LL parsers only work for unambiguous grammars. The most common classes of LL parsers (LL(1), LL(*)) do not work on all grammars and require some extra restrictions beyond that the grammar is unambiguous. For example, LL(1) parsers cannot handle left recursion.
Yes, and no. It is true that, like LL parsers, the most common types of LR parsers (LR(0), SLR(1), LALR(1), LR(1), IELR(1)) require the grammar to be unambiguous. You are correct that many ambiguities can be resolved with precedence declarations that tiebreak otherwise ambiguous grammars, but this can't resolve all ambiguities. Additionally, there are some unambiguous grammars that cannot be parsed by any LR(k) parser.

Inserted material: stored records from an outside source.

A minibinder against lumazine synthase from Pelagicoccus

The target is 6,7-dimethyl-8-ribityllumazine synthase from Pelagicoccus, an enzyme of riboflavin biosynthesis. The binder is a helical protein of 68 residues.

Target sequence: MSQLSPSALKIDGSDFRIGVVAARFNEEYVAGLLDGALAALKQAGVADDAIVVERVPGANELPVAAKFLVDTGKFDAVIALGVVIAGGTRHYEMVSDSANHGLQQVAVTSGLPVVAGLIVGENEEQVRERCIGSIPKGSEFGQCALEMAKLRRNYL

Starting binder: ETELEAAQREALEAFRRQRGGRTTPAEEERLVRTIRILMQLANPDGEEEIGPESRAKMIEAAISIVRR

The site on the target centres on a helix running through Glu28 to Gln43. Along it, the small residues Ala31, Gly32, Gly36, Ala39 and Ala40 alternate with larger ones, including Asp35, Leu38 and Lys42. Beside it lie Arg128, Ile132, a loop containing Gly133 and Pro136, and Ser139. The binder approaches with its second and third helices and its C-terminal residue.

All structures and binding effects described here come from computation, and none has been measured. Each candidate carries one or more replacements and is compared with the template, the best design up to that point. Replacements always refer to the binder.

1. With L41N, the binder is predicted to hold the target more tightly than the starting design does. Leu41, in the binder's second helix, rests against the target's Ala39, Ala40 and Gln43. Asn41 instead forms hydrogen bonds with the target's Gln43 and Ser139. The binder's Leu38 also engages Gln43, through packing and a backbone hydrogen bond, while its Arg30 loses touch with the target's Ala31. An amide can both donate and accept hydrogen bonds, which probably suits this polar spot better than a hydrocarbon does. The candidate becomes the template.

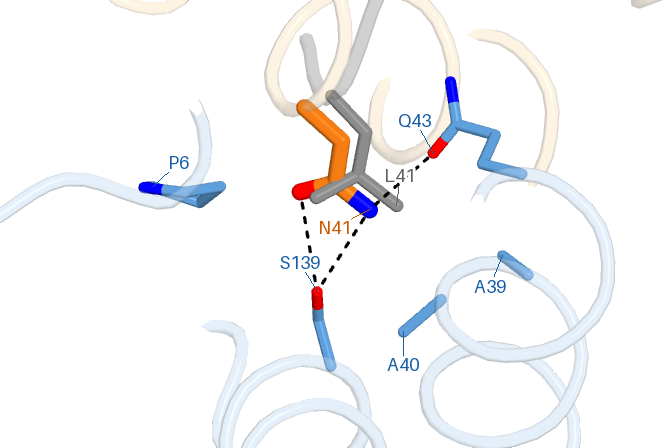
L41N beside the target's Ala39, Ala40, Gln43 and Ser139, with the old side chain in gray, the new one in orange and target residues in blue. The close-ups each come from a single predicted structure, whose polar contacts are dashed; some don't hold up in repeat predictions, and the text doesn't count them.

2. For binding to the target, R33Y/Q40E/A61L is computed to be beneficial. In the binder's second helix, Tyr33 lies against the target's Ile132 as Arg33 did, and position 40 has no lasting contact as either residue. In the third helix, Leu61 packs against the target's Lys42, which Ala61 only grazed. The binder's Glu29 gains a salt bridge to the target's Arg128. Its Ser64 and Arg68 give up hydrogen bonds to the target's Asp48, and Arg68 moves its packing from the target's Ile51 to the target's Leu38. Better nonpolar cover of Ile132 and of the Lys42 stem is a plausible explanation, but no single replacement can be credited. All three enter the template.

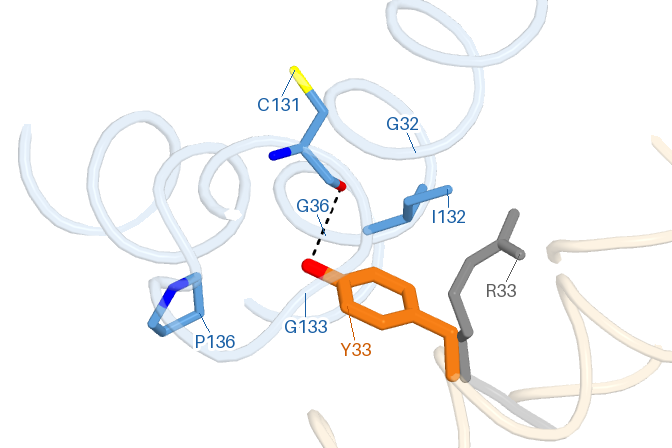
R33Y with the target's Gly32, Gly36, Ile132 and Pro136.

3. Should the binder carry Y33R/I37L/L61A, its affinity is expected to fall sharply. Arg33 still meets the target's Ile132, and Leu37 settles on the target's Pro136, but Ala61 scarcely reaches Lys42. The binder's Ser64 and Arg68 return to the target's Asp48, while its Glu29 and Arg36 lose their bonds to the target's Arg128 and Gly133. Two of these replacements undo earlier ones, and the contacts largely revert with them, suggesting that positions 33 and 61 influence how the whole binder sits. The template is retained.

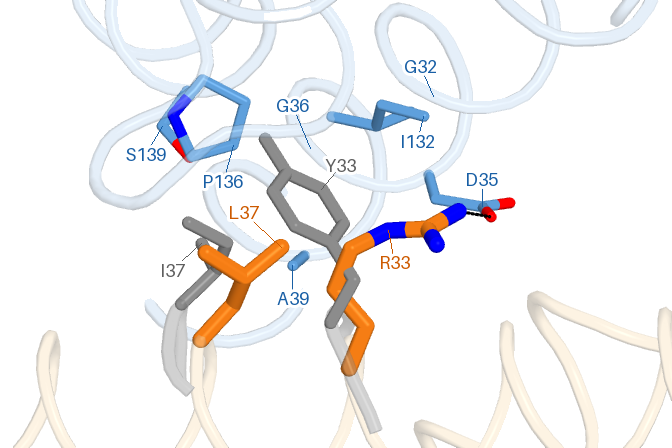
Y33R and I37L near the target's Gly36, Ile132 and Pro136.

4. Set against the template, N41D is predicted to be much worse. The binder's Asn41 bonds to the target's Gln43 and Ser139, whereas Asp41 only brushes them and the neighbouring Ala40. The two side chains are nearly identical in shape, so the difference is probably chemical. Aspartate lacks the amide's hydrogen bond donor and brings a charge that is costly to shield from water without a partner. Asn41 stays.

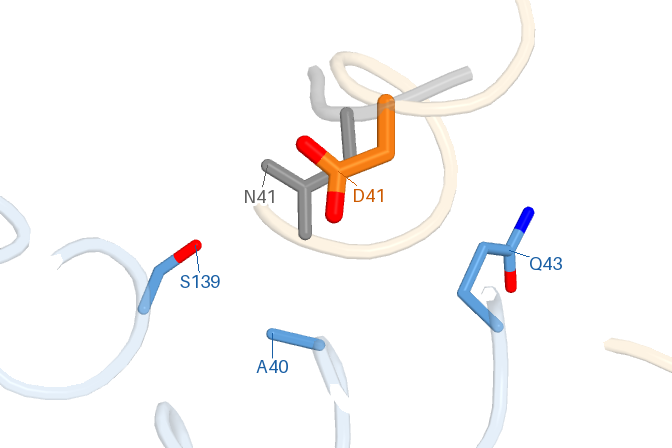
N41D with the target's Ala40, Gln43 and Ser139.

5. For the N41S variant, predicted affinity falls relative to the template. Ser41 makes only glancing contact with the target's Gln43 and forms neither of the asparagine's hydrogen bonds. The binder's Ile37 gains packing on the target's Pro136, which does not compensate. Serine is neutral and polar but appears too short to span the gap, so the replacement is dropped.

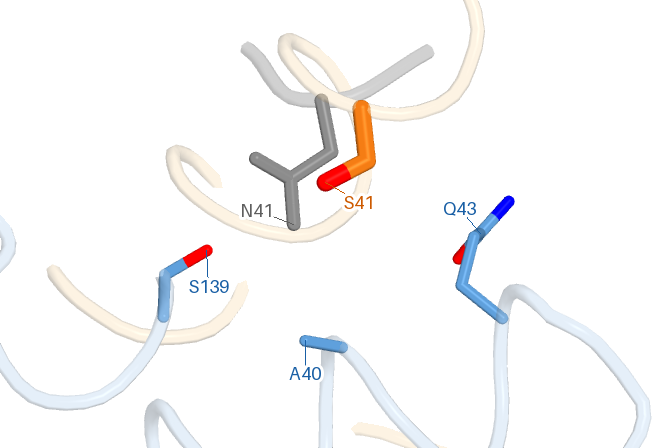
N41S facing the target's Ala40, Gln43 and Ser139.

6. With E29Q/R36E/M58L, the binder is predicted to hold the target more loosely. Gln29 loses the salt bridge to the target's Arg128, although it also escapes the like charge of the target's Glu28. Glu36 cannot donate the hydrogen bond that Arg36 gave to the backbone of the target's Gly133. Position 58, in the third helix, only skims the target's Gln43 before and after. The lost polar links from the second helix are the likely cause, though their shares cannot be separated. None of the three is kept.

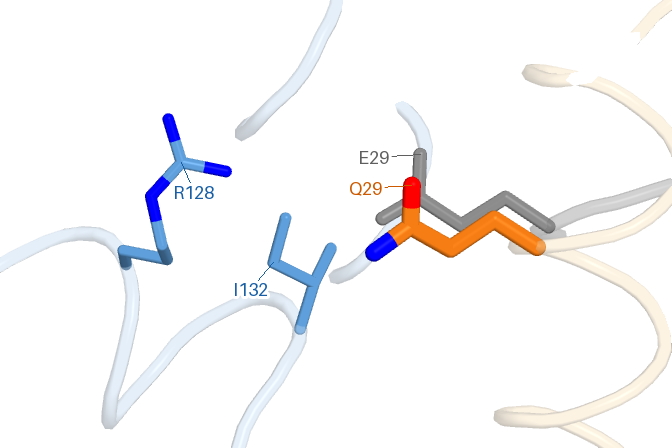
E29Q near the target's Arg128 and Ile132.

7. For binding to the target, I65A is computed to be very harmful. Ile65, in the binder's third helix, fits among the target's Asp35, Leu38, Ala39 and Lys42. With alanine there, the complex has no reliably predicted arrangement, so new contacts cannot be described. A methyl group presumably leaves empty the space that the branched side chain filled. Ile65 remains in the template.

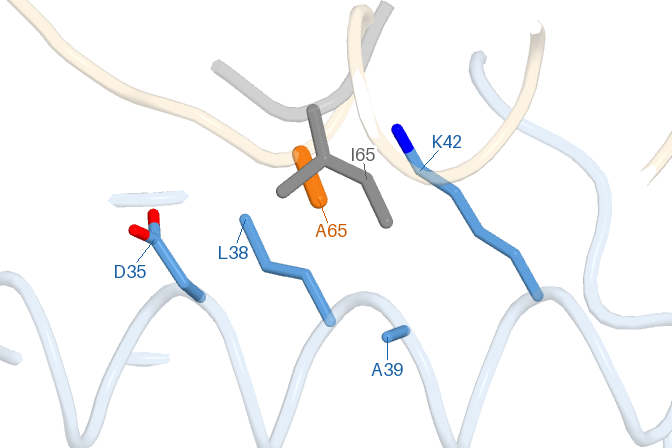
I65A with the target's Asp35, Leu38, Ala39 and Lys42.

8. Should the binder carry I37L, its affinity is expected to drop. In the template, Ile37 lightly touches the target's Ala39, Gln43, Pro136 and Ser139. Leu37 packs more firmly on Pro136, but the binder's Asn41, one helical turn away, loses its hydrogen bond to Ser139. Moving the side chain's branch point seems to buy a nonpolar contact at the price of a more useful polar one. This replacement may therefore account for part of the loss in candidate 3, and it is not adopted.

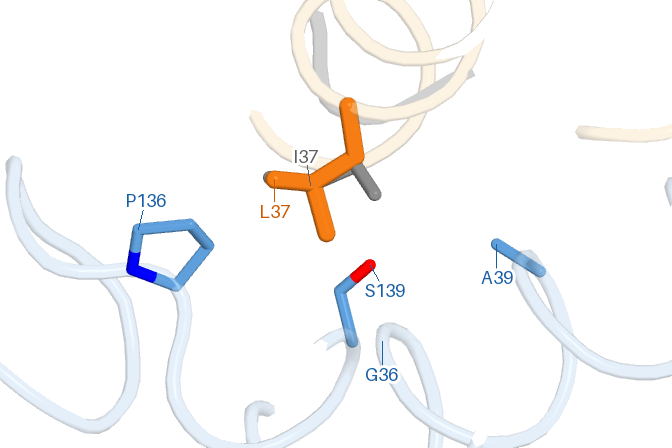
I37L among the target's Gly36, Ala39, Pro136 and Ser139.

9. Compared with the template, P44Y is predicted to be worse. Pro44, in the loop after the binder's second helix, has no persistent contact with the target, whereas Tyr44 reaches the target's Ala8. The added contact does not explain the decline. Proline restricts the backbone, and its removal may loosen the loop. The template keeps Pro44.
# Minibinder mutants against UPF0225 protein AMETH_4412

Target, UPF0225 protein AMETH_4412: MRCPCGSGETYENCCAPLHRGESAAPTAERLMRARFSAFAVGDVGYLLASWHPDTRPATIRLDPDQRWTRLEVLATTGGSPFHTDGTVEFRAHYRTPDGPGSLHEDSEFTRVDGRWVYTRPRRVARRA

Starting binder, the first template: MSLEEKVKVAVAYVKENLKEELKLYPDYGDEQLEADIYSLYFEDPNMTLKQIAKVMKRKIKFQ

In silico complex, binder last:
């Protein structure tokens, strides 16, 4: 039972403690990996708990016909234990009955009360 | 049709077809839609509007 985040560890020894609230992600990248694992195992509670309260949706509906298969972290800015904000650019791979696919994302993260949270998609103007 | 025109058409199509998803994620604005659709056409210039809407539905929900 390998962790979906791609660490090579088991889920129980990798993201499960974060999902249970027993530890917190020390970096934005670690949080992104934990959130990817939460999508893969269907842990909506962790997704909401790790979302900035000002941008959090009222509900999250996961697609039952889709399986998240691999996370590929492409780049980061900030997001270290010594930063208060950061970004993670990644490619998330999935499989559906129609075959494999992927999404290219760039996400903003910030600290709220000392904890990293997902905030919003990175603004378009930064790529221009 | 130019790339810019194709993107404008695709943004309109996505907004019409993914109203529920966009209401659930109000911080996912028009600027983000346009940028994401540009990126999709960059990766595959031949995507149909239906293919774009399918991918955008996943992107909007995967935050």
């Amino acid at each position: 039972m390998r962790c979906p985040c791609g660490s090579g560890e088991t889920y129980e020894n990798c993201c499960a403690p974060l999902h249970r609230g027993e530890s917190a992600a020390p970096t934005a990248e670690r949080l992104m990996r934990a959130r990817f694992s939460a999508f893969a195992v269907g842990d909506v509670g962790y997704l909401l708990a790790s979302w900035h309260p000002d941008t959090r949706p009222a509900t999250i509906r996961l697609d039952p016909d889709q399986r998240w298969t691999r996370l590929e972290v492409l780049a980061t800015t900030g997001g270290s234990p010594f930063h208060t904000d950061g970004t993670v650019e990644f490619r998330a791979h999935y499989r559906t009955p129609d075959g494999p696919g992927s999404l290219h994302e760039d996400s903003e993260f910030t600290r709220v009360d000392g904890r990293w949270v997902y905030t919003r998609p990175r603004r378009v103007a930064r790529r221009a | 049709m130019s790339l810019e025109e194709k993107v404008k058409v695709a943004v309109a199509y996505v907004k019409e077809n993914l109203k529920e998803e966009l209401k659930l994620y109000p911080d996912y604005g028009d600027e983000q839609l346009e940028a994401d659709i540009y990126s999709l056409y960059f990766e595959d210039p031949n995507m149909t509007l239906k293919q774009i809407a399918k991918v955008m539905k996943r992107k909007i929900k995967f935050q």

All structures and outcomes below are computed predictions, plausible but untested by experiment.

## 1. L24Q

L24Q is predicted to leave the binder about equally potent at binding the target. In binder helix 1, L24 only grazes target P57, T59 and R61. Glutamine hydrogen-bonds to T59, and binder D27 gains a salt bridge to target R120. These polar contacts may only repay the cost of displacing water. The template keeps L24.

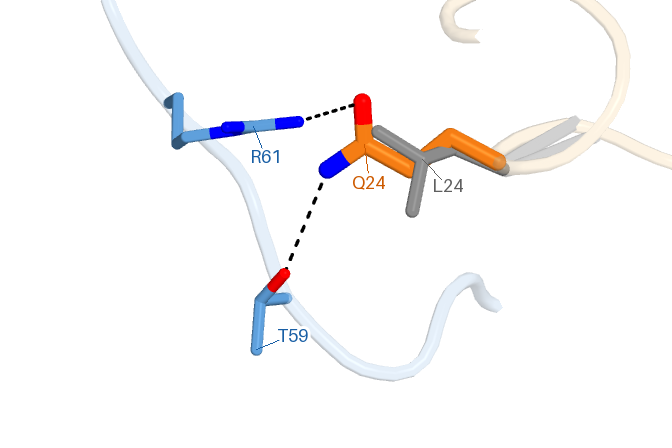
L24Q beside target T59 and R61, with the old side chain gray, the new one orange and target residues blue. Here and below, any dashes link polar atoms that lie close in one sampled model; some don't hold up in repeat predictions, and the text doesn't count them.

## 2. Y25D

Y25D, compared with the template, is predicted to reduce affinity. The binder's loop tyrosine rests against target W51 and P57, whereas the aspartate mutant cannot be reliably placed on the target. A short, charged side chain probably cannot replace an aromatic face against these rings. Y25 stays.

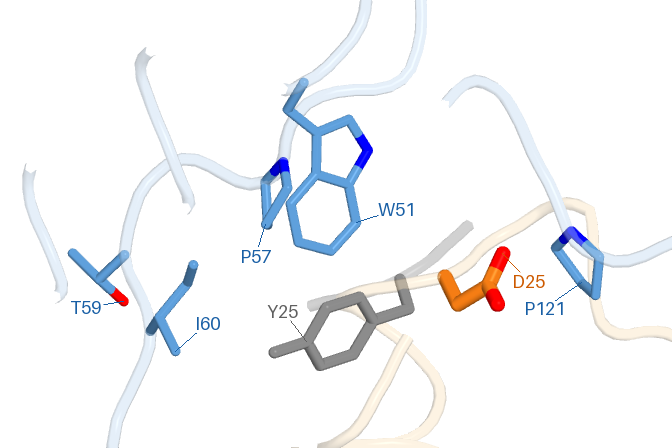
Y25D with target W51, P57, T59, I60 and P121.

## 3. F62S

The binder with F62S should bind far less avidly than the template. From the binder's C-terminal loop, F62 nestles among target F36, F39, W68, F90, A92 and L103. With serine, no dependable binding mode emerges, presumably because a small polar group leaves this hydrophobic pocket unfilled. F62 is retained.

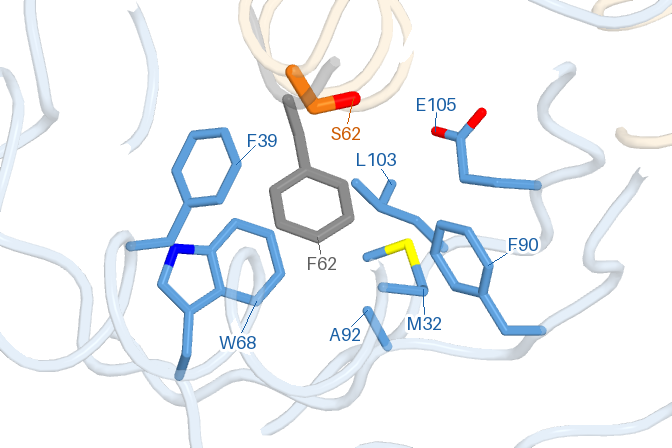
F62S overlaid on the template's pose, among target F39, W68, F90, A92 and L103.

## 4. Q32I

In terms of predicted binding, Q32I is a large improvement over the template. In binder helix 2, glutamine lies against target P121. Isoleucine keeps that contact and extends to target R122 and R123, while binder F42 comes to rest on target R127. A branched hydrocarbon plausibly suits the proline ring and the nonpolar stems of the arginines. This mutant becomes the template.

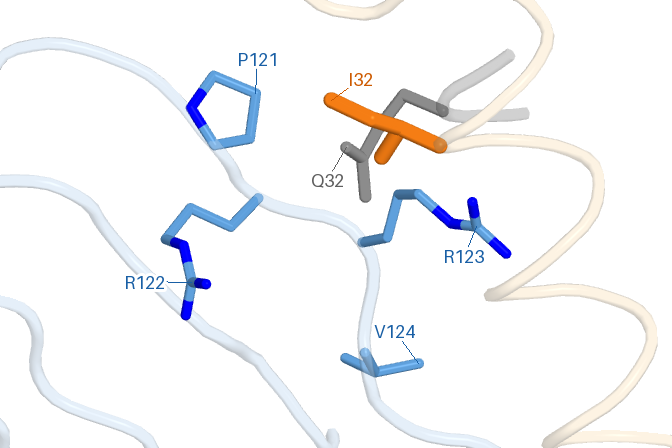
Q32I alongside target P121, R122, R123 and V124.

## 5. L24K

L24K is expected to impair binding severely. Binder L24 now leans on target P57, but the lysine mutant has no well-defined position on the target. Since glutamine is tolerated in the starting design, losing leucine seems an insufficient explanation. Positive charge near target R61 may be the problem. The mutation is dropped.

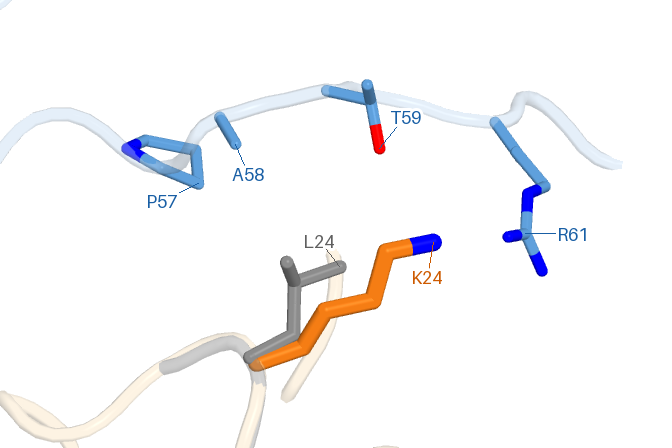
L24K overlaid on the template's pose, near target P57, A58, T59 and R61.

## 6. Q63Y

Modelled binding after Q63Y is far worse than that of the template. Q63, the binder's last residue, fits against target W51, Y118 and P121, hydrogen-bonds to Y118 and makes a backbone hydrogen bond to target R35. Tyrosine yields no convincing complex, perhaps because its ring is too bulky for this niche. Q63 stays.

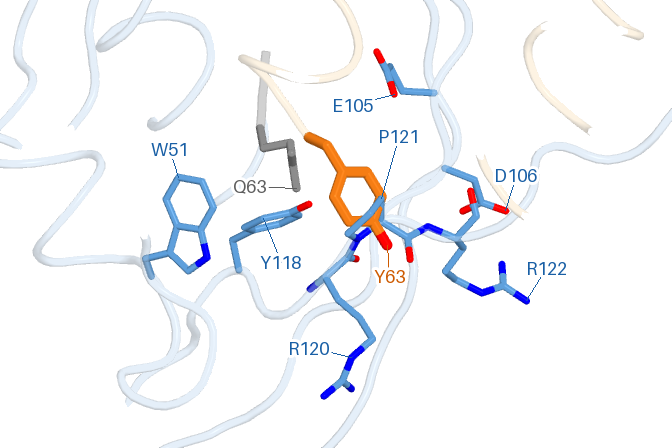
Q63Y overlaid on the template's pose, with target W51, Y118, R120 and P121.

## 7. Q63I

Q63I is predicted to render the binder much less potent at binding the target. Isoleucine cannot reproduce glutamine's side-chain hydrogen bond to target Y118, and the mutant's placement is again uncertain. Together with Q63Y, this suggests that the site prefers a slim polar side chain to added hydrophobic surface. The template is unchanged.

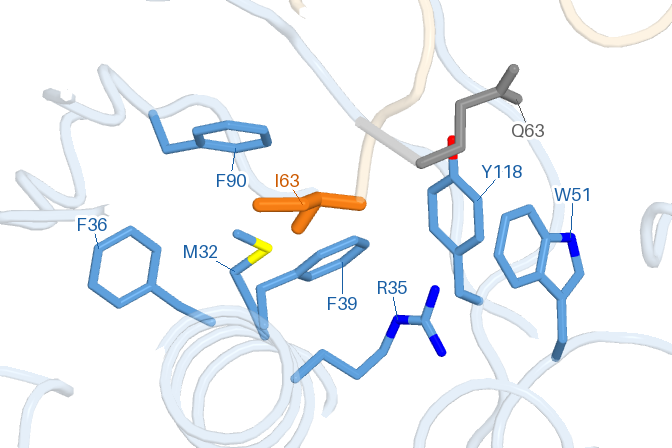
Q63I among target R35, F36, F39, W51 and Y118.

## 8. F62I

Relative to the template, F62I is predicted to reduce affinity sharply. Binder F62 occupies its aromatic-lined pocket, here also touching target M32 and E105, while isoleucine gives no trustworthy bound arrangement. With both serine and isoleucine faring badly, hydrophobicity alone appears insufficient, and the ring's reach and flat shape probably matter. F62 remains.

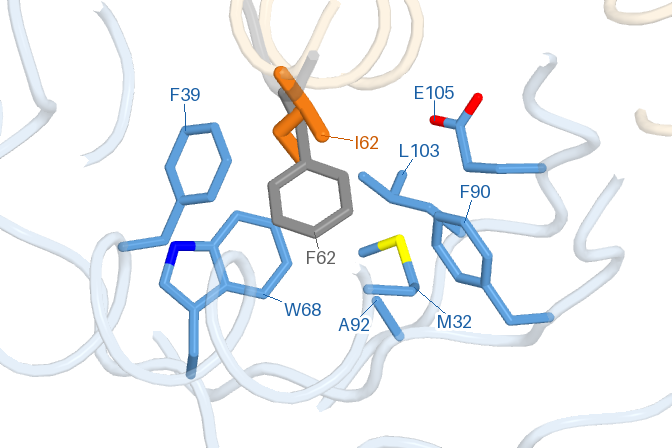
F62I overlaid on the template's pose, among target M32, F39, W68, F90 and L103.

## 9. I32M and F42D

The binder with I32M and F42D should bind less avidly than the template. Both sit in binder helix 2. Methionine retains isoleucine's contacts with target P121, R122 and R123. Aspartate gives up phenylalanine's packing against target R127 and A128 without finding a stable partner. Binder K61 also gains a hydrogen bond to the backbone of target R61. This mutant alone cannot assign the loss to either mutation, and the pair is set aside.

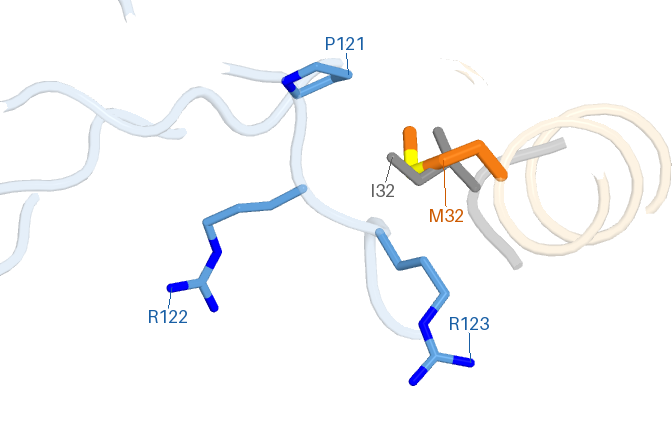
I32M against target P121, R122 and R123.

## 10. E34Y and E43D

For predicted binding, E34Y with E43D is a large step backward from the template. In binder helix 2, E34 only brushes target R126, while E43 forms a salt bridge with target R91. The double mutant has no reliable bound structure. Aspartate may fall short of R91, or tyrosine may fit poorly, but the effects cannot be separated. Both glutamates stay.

Adding lookahead to an LL or LR parser gives the parser more context with which to decide which production rules to apply (for LL parsers) or whether to shift or reduce (LR parsers). Intuitively, being able to see further into the token sequence allows the parser to rule out some options that couldn't work because they couldn't match what comes next. The specific rules for how this lookahead works depends on the parsing algorithm; for example, LR(2) parsers have some nuances that don't show up in LR(1) parsers. You'll likely find the information you're looking for by specifically reading up on LL(1) parsing, LR(0) parsing, and LR(1) parsing and can use that as a launching point.